Album Review: Paul Richards – Episodes
The Paul Richards Trio
Paul Richards – guitar
Steve Thompson – bass
Tony Shepherd – drums
Just as Philadelphia produced great saxophonists and New Orleans incubated any number of wonderful trumpeters, so Wrexham seems to have something going on for guitarists; gypsy jazz supremo Gary Potter is a resident, and now fellow Wrexhamite Paul Richards presents this enjoyable album of trio pieces.
Richards plays nylon string throughout, and the crisp recording quality from the Retreat Studio in Sussex captures his full clear sound and clean execution. The line-up invites comparisons with Charlie Byrd’s popular Brasilian excursions of the mid sixties, and there’s an attractively paced reading of Jobim’s ‘A Felicidade’ on offer, but Richards has cast his net far wider and incorporated a range of unusual material from outside the customary bossa repertoire. Joao Pernambuco is a Belle Epoque composer, hugely important in the development of Brasilian popular music; his “Brejeiro’ and ‘Dengoso’ are attractively stately pieces, full of melody and subtle swing that underpin the choro style, and receive a sympathetically subtle treatment from the rhythm section. Paraguayan composer Augustin Barrio’s “La Cathedral” recalls some of Jaques Loussier’s experiments mixing Bach with jazz, and Lauro’s Venezuelan waltz explores similar territory, adding a more folkloric flavour. The surprise inclusion of Joe Henderson’s “Inner Urge” would seem an unlikely companion piece, but the trio’s restrained handling of it’s dark-toned theme makes it a perfect fit, and Wayne Shorter’s “Yes Or No” is successfully reworked in a samba flavoured arrangement reminiscent of Baden Powell (the guitarist, not the scoutmaster), driven along by subtle touches from the extra percussion augmenting Tony William’s drumkit set-up.

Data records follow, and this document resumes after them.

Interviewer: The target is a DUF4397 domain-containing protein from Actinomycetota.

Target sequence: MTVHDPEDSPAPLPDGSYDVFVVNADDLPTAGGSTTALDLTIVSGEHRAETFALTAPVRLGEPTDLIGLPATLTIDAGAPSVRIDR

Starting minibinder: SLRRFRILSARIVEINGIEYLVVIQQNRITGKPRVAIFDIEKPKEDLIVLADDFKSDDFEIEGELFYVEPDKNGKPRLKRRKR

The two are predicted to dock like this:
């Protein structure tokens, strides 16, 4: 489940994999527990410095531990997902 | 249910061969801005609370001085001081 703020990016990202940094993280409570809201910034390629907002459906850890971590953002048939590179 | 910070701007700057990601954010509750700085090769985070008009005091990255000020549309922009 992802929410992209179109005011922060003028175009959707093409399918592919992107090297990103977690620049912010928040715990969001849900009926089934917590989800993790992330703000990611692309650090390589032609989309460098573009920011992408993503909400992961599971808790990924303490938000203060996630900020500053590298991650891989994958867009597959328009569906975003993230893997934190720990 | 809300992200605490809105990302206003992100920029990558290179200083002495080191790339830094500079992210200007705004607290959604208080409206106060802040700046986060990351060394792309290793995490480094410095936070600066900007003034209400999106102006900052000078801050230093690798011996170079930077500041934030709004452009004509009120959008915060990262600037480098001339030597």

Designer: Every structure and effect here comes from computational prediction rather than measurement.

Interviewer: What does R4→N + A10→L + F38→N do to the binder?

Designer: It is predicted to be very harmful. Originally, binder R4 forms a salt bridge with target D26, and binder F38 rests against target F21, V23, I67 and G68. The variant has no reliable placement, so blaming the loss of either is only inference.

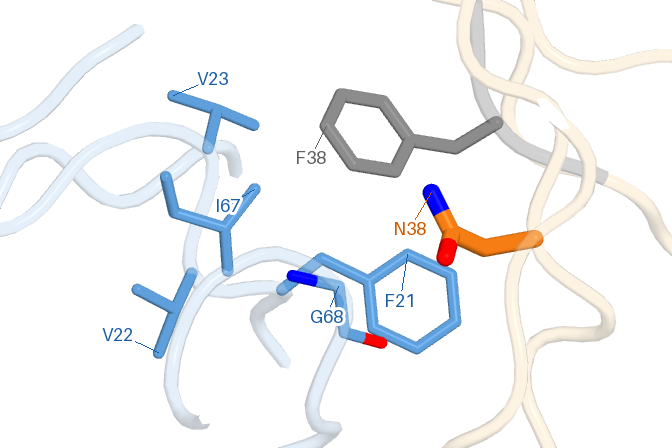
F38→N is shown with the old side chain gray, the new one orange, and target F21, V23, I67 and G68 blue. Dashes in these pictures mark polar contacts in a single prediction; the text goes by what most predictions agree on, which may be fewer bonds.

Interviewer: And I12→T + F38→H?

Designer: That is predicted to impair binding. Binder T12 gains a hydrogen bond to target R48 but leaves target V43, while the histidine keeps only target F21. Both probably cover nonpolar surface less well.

Two compositions by bassists round off the set. Steve Thompson’s original “Bideford” has a bucolic calm that recalls Pentangles’ jazzy folk crossover. Henri Texier has long explored the frontiers between jazz and other musical styles from across the world; his minor key melody ‘Simone Signoret’ is a perfect closer for this delightful record.